REQUIREMENT: From the listing below, set down exactly the lines between the one holding "In the nanobody's" and the one holding "## 2. Asn54→Leu", inclusive. No other line is wanted.

INPUT DATA:
Segment Open

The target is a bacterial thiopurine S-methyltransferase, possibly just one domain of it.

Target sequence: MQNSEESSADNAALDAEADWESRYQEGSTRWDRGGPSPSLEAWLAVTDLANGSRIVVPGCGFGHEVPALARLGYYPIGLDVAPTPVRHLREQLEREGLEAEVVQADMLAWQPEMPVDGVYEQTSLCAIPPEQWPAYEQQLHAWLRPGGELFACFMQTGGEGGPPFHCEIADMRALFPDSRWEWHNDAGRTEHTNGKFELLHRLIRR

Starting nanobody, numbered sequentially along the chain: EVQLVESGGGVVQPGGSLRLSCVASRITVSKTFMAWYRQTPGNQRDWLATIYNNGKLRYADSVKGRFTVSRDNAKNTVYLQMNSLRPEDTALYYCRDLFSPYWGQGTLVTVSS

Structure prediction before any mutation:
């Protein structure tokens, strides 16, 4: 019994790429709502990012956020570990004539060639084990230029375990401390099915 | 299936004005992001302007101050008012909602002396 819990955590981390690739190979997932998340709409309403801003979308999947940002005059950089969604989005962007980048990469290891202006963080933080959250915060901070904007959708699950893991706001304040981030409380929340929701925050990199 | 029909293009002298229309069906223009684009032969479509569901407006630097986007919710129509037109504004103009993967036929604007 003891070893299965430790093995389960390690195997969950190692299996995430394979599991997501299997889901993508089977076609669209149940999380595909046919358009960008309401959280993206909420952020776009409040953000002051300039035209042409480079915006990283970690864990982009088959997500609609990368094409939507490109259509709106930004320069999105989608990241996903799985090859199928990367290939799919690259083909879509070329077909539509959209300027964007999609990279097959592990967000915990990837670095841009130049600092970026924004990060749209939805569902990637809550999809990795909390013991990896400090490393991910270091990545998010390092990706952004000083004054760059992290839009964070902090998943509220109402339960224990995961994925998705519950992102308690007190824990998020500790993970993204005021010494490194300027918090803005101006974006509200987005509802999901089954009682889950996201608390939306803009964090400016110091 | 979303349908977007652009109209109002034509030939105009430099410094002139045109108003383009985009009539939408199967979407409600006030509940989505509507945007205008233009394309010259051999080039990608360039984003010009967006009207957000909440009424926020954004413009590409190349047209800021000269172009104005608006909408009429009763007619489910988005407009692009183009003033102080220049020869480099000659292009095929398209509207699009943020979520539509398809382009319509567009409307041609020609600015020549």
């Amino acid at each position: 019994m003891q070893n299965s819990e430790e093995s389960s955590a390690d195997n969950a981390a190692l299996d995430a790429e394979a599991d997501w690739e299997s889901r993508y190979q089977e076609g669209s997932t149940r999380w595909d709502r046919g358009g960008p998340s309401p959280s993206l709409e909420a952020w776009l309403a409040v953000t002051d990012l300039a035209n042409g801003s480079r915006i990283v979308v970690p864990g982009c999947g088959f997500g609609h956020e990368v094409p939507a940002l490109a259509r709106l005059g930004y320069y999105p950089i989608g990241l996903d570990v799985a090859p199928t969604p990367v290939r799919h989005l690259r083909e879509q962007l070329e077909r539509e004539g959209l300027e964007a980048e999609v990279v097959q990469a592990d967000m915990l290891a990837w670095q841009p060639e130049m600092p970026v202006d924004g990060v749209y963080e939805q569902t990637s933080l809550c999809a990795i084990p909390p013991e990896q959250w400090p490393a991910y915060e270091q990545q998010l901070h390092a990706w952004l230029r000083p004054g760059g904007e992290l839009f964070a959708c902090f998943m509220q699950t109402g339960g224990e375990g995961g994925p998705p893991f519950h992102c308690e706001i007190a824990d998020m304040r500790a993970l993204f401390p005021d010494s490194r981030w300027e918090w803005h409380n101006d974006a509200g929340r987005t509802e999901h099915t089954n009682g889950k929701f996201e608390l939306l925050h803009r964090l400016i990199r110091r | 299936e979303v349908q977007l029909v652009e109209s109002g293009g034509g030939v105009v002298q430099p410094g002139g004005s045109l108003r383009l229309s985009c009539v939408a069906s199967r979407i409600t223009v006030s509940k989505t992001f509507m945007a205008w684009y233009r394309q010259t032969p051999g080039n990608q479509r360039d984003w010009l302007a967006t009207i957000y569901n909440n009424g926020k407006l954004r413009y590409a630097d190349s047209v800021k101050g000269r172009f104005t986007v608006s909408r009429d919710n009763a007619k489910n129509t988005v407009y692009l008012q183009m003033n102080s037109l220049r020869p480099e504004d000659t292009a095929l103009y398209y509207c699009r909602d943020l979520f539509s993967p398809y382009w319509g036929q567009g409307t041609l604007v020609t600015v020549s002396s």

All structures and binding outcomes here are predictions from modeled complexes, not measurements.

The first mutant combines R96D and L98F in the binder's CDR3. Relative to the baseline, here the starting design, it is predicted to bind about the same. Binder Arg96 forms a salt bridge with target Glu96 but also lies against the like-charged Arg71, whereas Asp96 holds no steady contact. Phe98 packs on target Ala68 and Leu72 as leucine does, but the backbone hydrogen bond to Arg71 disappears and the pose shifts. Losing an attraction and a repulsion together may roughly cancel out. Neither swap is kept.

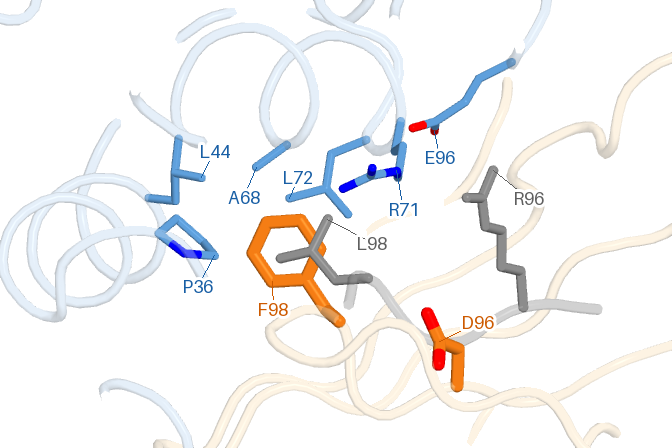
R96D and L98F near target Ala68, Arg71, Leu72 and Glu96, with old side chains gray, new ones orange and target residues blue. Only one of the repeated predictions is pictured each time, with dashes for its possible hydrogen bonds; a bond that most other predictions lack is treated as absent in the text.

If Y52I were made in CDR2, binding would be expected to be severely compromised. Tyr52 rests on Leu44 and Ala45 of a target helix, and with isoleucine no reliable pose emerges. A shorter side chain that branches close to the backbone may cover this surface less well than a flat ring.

Segment Closed
Segment Open

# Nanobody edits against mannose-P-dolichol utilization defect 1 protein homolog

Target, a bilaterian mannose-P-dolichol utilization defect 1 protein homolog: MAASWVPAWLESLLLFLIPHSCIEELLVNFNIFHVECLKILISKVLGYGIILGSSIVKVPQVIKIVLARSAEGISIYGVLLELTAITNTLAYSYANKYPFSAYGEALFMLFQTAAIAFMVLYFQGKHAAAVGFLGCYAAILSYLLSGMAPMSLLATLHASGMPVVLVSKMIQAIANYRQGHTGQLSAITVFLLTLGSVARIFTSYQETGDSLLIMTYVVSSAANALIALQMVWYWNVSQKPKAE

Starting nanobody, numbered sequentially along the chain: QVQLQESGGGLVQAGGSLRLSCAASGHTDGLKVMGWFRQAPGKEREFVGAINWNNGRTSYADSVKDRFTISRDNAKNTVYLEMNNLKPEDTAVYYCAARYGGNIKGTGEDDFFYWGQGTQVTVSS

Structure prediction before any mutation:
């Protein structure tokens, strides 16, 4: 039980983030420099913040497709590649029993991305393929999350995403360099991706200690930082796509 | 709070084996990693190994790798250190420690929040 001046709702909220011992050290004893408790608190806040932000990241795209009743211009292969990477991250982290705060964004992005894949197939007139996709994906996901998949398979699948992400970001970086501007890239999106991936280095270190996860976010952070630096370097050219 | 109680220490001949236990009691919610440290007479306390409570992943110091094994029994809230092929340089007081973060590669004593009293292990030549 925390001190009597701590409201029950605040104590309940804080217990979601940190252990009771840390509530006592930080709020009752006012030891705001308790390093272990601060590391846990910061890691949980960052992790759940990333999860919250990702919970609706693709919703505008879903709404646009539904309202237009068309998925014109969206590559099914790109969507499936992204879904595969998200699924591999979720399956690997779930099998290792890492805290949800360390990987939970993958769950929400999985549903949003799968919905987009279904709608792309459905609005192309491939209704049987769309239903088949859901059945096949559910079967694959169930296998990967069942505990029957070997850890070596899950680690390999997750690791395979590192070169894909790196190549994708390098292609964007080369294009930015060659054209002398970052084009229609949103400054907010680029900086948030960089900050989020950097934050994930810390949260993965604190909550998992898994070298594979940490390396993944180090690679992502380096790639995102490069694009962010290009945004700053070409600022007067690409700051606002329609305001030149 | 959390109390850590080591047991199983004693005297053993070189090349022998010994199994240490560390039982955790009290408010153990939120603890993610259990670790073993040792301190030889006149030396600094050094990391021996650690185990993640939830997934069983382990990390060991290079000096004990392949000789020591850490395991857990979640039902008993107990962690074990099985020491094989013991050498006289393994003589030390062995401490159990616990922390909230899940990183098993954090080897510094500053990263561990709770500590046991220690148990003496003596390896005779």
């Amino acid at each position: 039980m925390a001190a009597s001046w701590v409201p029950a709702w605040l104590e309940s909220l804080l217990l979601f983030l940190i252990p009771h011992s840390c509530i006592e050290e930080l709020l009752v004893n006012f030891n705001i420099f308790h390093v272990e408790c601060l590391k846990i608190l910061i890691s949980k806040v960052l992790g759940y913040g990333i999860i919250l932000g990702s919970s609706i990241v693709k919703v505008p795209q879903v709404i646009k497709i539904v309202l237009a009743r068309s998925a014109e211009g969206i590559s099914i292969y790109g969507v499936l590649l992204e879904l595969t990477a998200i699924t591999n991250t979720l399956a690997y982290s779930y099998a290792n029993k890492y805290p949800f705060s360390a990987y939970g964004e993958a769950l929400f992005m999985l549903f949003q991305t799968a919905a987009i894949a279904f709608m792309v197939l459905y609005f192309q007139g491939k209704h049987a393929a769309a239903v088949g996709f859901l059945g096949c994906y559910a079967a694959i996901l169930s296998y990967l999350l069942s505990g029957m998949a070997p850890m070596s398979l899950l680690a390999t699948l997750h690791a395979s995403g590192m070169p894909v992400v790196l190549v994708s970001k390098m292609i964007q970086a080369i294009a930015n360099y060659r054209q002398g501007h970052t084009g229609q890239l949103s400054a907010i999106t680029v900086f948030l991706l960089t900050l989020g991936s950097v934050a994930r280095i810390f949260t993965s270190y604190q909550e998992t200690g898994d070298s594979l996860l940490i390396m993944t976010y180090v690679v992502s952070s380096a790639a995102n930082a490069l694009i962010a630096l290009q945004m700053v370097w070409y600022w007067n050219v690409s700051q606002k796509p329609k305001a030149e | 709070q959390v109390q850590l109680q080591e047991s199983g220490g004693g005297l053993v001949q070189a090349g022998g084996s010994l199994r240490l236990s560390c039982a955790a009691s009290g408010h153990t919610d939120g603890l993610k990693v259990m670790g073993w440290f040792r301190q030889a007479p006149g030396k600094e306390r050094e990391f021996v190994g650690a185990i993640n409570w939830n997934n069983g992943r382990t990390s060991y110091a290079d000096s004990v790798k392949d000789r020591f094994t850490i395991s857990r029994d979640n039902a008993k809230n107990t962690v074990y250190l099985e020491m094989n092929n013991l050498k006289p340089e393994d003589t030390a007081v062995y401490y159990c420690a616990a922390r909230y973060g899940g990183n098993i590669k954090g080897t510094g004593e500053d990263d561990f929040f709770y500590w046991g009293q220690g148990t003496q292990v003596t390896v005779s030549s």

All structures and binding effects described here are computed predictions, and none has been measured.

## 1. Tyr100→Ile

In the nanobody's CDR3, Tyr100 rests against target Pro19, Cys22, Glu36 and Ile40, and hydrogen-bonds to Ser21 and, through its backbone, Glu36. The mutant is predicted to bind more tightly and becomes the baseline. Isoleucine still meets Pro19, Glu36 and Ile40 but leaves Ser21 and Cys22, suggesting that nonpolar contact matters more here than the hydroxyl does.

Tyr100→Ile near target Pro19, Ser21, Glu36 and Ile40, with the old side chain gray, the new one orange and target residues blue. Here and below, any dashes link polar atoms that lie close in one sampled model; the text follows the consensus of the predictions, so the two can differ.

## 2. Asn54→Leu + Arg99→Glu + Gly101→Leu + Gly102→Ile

Segment Closed

OUTPUT:
In the nanobody's CDR3, Tyr100 rests against target Pro19, Cys22, Glu36 and Ile40, and hydrogen-bonds to Ser21 and, through its backbone, Glu36. The mutant is predicted to bind more tightly and becomes the baseline. Isoleucine still meets Pro19, Glu36 and Ile40 but leaves Ser21 and Cys22, suggesting that nonpolar contact matters more here than the hydroxyl does.

Tyr100→Ile near target Pro19, Ser21, Glu36 and Ile40, with the old side chain gray, the new one orange and target residues blue. Here and below, any dashes link polar atoms that lie close in one sampled model; the text follows the consensus of the predictions, so the two can differ.

## 2. Asn54→Leu + Arg99→Glu + Gly101→Leu + Gly102→Ile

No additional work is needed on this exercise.